[What this task involves]
From the data below, return the exact lines starting at the line containing "Co-folded model of" and ending at the line containing "Advisor: A large", both included, and nothing else.

Stored data:
== Segment start ==

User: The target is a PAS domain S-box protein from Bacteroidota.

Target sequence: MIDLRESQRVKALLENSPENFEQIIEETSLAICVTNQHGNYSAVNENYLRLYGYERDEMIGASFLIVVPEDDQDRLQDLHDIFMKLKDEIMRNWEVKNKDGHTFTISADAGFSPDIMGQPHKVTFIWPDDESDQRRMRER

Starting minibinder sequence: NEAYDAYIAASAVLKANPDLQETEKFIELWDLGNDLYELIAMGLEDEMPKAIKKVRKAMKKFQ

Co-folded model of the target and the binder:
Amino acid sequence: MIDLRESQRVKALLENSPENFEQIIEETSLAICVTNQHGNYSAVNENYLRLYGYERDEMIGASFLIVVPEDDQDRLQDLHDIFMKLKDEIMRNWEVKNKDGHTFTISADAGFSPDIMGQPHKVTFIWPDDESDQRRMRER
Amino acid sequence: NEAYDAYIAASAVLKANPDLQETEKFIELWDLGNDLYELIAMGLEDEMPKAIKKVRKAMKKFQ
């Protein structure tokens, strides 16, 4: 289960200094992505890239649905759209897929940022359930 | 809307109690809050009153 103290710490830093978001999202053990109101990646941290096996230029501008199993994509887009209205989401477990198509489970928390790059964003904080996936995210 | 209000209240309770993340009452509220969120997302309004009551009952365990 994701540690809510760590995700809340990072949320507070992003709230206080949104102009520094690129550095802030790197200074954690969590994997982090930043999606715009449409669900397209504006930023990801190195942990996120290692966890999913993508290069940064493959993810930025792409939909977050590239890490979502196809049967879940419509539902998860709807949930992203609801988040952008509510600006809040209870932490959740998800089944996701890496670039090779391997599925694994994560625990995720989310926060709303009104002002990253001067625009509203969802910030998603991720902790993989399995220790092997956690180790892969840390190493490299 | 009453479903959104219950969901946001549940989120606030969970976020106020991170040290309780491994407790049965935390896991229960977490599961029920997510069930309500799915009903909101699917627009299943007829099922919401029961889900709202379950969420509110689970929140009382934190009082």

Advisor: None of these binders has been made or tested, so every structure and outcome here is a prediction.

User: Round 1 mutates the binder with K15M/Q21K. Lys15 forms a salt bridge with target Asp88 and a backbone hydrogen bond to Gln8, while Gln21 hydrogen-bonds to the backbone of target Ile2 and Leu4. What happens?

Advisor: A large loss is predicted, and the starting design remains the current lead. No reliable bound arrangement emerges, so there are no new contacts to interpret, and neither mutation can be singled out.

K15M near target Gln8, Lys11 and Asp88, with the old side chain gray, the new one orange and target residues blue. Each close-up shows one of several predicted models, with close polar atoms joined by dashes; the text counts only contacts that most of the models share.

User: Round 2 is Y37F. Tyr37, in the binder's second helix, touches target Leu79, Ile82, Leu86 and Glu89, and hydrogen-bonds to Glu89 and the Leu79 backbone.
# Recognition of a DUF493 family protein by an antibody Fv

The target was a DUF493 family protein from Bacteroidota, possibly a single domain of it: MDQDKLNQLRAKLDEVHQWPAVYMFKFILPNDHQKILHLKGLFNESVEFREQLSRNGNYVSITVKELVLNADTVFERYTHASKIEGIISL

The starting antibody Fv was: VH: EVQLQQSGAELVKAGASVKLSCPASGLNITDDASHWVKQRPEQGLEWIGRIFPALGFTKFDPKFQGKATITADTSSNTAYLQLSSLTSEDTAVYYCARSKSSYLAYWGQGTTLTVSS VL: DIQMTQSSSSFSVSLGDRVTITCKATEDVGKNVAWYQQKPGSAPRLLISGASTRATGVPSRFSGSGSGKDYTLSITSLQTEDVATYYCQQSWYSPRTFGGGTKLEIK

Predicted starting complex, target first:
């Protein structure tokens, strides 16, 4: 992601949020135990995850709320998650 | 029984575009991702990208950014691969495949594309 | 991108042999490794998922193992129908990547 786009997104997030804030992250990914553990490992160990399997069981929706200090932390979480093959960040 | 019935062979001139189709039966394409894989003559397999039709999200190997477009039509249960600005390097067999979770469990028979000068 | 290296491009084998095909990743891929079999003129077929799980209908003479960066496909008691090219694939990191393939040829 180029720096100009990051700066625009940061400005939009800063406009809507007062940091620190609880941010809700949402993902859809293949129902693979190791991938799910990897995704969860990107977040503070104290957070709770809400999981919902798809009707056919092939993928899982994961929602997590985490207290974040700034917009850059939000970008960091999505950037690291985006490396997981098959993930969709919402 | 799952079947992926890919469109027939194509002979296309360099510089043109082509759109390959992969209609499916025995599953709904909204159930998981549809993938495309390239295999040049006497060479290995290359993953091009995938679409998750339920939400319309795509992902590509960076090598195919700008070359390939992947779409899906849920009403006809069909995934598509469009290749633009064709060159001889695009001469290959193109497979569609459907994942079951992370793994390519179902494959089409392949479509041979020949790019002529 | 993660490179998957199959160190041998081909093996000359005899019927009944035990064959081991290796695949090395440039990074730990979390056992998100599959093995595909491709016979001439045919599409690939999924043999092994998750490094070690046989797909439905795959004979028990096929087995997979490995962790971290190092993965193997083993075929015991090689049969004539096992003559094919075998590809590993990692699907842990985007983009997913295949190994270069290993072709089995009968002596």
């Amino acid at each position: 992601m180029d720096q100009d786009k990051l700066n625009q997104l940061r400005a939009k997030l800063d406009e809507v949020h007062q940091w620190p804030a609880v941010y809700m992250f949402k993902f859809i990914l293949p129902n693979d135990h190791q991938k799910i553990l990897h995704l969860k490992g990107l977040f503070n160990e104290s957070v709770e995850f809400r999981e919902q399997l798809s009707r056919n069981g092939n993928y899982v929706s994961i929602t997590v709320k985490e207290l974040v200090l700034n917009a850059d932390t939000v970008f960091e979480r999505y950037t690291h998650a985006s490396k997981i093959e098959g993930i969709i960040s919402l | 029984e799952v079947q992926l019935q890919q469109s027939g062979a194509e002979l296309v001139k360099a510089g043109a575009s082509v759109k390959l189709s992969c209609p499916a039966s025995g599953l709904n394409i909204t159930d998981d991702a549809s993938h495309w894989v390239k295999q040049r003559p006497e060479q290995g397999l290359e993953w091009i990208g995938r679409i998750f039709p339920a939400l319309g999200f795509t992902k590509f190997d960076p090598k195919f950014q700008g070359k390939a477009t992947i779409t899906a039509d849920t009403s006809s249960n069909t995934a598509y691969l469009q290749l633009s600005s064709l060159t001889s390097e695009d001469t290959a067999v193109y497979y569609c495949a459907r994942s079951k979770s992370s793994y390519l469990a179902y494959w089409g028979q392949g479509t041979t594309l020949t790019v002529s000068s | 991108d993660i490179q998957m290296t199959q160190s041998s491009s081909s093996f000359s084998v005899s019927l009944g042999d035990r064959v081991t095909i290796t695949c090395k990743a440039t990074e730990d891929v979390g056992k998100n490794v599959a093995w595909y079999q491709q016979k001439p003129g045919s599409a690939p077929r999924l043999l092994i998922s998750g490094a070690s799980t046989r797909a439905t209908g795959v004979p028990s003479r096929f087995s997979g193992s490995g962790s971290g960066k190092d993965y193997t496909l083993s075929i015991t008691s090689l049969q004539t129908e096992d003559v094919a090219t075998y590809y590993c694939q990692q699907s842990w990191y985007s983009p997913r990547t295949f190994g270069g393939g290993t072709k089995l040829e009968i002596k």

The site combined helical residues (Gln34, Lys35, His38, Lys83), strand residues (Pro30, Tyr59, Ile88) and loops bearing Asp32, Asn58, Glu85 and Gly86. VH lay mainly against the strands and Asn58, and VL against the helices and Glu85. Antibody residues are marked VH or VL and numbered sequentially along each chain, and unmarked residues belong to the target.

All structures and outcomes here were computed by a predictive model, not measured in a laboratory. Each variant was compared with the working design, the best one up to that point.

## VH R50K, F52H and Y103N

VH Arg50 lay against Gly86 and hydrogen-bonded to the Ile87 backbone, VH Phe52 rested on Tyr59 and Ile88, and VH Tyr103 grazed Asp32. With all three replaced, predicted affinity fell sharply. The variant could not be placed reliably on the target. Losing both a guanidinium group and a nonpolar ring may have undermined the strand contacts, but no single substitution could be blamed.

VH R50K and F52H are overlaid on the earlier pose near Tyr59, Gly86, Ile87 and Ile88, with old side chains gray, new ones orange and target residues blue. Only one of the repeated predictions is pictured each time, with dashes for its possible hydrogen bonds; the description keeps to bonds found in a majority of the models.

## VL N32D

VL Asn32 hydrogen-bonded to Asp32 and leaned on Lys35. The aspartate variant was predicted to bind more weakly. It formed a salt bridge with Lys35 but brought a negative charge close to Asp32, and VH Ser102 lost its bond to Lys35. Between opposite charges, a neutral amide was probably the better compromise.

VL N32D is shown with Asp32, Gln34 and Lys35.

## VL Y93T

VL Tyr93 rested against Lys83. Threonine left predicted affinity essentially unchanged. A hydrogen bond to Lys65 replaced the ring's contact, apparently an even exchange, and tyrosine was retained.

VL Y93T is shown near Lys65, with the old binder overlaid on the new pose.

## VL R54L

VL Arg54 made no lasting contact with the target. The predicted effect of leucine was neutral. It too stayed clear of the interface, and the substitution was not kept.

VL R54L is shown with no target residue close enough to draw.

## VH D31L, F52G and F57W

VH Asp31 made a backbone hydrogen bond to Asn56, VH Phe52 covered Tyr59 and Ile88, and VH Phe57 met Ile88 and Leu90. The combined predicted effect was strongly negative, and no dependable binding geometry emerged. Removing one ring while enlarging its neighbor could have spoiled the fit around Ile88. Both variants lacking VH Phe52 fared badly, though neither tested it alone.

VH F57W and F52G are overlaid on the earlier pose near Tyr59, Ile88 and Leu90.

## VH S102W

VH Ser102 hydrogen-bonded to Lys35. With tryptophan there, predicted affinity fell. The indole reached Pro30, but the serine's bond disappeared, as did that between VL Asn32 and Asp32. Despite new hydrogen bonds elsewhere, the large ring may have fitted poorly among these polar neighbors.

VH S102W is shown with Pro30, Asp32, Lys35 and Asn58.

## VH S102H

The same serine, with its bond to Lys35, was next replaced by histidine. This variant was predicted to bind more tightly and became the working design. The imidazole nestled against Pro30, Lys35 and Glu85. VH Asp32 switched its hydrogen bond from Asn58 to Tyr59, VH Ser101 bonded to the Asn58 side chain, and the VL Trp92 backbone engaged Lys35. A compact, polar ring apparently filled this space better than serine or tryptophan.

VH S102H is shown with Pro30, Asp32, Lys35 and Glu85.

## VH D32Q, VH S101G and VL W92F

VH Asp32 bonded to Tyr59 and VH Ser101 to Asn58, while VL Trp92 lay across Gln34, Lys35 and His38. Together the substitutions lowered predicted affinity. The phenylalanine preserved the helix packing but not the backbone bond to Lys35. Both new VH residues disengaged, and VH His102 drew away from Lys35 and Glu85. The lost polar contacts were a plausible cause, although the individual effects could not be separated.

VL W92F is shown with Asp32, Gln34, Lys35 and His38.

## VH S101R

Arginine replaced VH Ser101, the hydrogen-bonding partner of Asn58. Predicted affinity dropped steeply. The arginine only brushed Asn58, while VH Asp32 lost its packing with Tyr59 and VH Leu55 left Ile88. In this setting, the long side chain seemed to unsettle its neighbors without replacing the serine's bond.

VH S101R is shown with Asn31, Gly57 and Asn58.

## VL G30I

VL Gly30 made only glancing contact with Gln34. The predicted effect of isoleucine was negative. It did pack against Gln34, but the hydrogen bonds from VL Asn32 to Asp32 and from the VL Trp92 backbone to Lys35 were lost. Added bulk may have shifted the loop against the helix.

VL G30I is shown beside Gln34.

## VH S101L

== Segment end ==

[Response box]
Co-folded model of the target and the binder:
Amino acid sequence: MIDLRESQRVKALLENSPENFEQIIEETSLAICVTNQHGNYSAVNENYLRLYGYERDEMIGASFLIVVPEDDQDRLQDLHDIFMKLKDEIMRNWEVKNKDGHTFTISADAGFSPDIMGQPHKVTFIWPDDESDQRRMRER
Amino acid sequence: NEAYDAYIAASAVLKANPDLQETEKFIELWDLGNDLYELIAMGLEDEMPKAIKKVRKAMKKFQ
């Protein structure tokens, strides 16, 4: 289960200094992505890239649905759209897929940022359930 | 809307109690809050009153 103290710490830093978001999202053990109101990646941290096996230029501008199993994509887009209205989401477990198509489970928390790059964003904080996936995210 | 209000209240309770993340009452509220969120997302309004009551009952365990 994701540690809510760590995700809340990072949320507070992003709230206080949104102009520094690129550095802030790197200074954690969590994997982090930043999606715009449409669900397209504006930023990801190195942990996120290692966890999913993508290069940064493959993810930025792409939909977050590239890490979502196809049967879940419509539902998860709807949930992203609801988040952008509510600006809040209870932490959740998800089944996701890496670039090779391997599925694994994560625990995720989310926060709303009104002002990253001067625009509203969802910030998603991720902790993989399995220790092997956690180790892969840390190493490299 | 009453479903959104219950969901946001549940989120606030969970976020106020991170040290309780491994407790049965935390896991229960977490599961029920997510069930309500799915009903909101699917627009299943007829099922919401029961889900709202379950969420509110689970929140009382934190009082």

Advisor: None of these binders has been made or tested, so every structure and outcome here is a prediction.

User: Round 1 mutates the binder with K15M/Q21K. Lys15 forms a salt bridge with target Asp88 and a backbone hydrogen bond to Gln8, while Gln21 hydrogen-bonds to the backbone of target Ile2 and Leu4. What happens?

Advisor: A large loss is predicted, and the starting design remains the current lead. No reliable bound arrangement emerges, so there are no new contacts to interpret, and neither mutation can be singled out.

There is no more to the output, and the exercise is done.